Probing the neutron-skin thickness by photon production from reactions induced by intermediate-energy protons

The photon from neutron-proton bremsstrahlung in $p+\mathrm{Pb}$ reactions is examined as a potential probe of the neutron-skin thickness in different centralities and at different proton incident energies. It is shown that the best choice of reaction environment is about 140 MeV for the incident proton and the 95%–100% centrality for the reaction system since the incident proton mainly interacts with neutrons inside the skin of the target and thus leads to different photon production to a maximal extent.

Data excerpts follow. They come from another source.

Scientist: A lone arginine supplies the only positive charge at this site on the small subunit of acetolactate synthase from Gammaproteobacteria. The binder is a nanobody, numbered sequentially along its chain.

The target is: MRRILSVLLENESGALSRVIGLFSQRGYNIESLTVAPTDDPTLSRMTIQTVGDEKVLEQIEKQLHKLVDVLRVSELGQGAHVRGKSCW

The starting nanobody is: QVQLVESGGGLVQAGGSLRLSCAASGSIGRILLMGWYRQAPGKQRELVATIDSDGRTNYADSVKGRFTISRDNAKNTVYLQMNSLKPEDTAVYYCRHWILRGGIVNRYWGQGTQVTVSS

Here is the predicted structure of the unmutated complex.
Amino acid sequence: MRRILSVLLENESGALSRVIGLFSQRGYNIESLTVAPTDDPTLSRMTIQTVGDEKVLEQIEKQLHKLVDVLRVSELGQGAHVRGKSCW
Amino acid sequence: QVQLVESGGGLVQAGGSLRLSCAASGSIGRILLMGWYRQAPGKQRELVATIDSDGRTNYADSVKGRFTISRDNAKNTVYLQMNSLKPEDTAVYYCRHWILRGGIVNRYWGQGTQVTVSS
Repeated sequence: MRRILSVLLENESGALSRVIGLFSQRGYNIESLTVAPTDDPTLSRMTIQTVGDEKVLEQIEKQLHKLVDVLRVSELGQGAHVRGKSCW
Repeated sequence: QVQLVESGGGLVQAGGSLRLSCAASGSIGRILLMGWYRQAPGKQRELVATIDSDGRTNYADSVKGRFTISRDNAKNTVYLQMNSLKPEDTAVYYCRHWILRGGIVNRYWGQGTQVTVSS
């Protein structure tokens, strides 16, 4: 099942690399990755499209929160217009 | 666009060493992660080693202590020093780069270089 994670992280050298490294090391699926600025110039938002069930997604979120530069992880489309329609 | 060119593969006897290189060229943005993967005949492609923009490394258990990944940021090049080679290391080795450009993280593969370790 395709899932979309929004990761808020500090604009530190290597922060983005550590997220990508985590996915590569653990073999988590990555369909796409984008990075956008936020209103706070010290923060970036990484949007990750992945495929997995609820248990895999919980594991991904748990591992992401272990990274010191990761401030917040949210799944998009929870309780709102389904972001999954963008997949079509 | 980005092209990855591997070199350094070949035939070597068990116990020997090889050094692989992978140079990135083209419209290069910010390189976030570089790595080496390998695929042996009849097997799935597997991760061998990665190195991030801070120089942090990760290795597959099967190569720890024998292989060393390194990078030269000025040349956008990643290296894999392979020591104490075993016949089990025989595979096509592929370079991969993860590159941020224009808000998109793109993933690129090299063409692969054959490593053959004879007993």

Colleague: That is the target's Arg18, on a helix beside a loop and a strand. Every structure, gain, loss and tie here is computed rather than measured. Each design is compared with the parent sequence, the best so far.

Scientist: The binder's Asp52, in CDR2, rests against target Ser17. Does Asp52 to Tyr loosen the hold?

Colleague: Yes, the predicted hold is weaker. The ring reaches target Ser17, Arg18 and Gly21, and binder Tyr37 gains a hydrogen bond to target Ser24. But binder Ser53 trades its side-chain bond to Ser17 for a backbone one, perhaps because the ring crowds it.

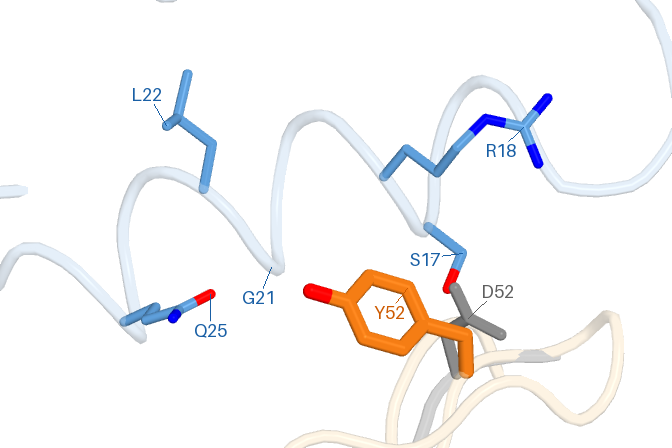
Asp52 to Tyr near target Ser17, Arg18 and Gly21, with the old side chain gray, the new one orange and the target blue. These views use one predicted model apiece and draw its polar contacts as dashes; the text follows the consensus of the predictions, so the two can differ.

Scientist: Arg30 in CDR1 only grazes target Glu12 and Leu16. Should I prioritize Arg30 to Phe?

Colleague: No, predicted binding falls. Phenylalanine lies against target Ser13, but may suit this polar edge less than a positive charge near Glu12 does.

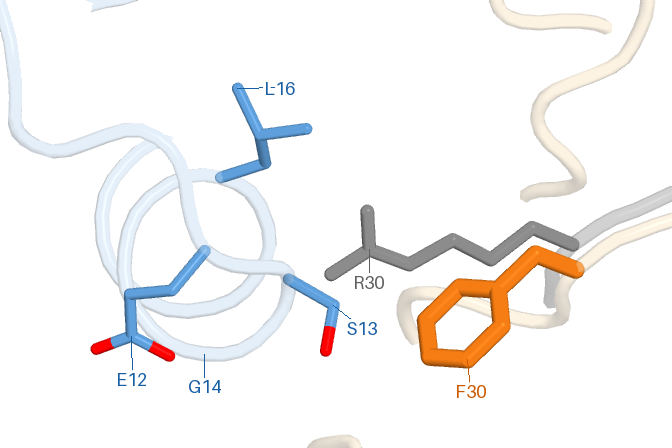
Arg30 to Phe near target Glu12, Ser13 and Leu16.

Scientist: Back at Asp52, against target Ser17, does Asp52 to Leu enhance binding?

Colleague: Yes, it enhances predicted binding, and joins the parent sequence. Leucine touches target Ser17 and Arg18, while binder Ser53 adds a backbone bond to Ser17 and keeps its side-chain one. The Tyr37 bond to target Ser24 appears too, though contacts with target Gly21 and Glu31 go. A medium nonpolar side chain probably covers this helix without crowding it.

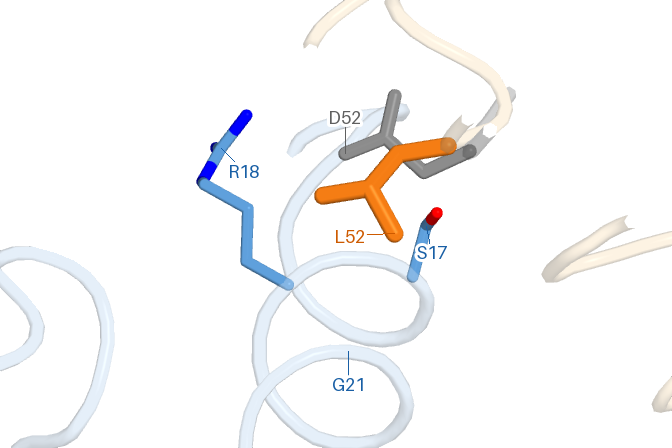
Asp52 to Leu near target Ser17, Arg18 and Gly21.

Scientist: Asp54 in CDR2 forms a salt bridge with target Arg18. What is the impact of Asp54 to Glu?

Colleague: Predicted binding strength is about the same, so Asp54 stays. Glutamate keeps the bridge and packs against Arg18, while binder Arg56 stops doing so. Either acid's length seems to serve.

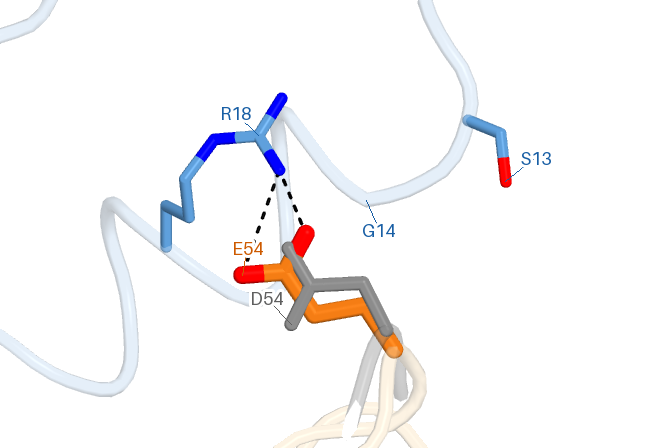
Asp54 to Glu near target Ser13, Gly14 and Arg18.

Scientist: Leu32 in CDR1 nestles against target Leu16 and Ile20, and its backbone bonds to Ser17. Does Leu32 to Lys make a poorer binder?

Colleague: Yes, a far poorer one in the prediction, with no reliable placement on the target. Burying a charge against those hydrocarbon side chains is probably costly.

Moreover, considering two main uncertainties from both photon production probability and nucleon-nucleon cross section in the reaction, I propose to use the ratio of photon production from two reactions to measure the neutron-skin thickness because of its cancellation effects on these uncertainties simultaneously, but preserved about 13%–15% sensitivities on the varied neutron-skin thickness from 0.1 to 0.3 fm within the current experimental uncertainty range of the neutron-skin size in ${}^{208}\mathrm{Pb}$.

Figure 1

The neutron and proton density profiles for ${}^{208}\mathrm{Pb}$ target with the neutron-skin thickness of 0.1 and 0.3 fm.

Figure 2

The time evolution of photon multiplicity with different energies (upper panel) and total photon multiplicity (lower panel) in the $p$+Pb reaction with 95%–100% centrality at the proton incident energy of 140 MeV within the neutron-skin thickness of 0.1 and 0.3 fm. The probability formula $p_{\gamma }^b$ and in-medium nucleon-nucleon cross section are used.

Figure 3

Total photon multiplicity and the corresponding relative sensitivity on the neutron-skin thickness in different centralities but with the given proton incident energy of 140 MeV within the neutron-skin thickness of 0.10 and 0.30 fm. The probability formula $p_{\gamma }^b$ and in-medium nucleon-nucleon cross section are used.

Figure 4

Total photon multiplicity and the corresponding relative sensitivity on the neutron-skin thickness in different proton incident energies but the given centrality of 95%–100% within the neutron-skin thickness of 0.10 and 0.30 fm. The probability formula $p_{\gamma }^b$ and in-medium nucleon-nucleon cross section are used.

Figure 5

The time evolution of total photon multiplicity with free-space and in-medium nucleon-nucleon cross section in the proton incident energy of 140 MeV and the centrality of 95%–100% within the probability formula $p_{\gamma }^b$ and neutron-skin thickness of 0.10 and 0.30 fm.

Figure 6

The time evolution of total photon multiplicity with probability formulas $p_{\gamma }^a$ and $p_{\gamma }^b$ in the proton incident energy of 140 MeV and the centrality of 95%–100% within the in-medium nucleon-nucleon cross section and neutron-skin thickness of 0.10 and 0.30 fm.

Figure 7

The ratio of photon multiplicity from two reactions and the corresponding relative sensitivity on the neutron-skin thickness with free-space and in-medium nucleon-nucleon cross section within the probability formula $p_{\gamma }^b$ and neutron-skin thickness of 0.10 and 0.30 fm.

Figure 8

The ratio of photon multiplicity from two reactions and the corresponding relative sensitivity on the neutron-skin thickness with different photon production probability within the in-medium nucleon-nucleon cross section and neutron-skin thickness of 0.10 and 0.30 fm.

Figure 9

The ratio of photon multiplicity from two reactions and the corresponding relative sensitivity on the neutron-skin thickness with two kinds of setting in the $p$+Pb reaction, i.e., free-space cross section with photon production probability formula $p_{\gamma }^b$ and in-medium cross section with photon production probability formula $p_{\gamma }^a$ within the neutron-skin thickness of 0.10 and 0.30 fm.

Figure 10

Same as Fig. 9 but with a centrality of 90%–100%.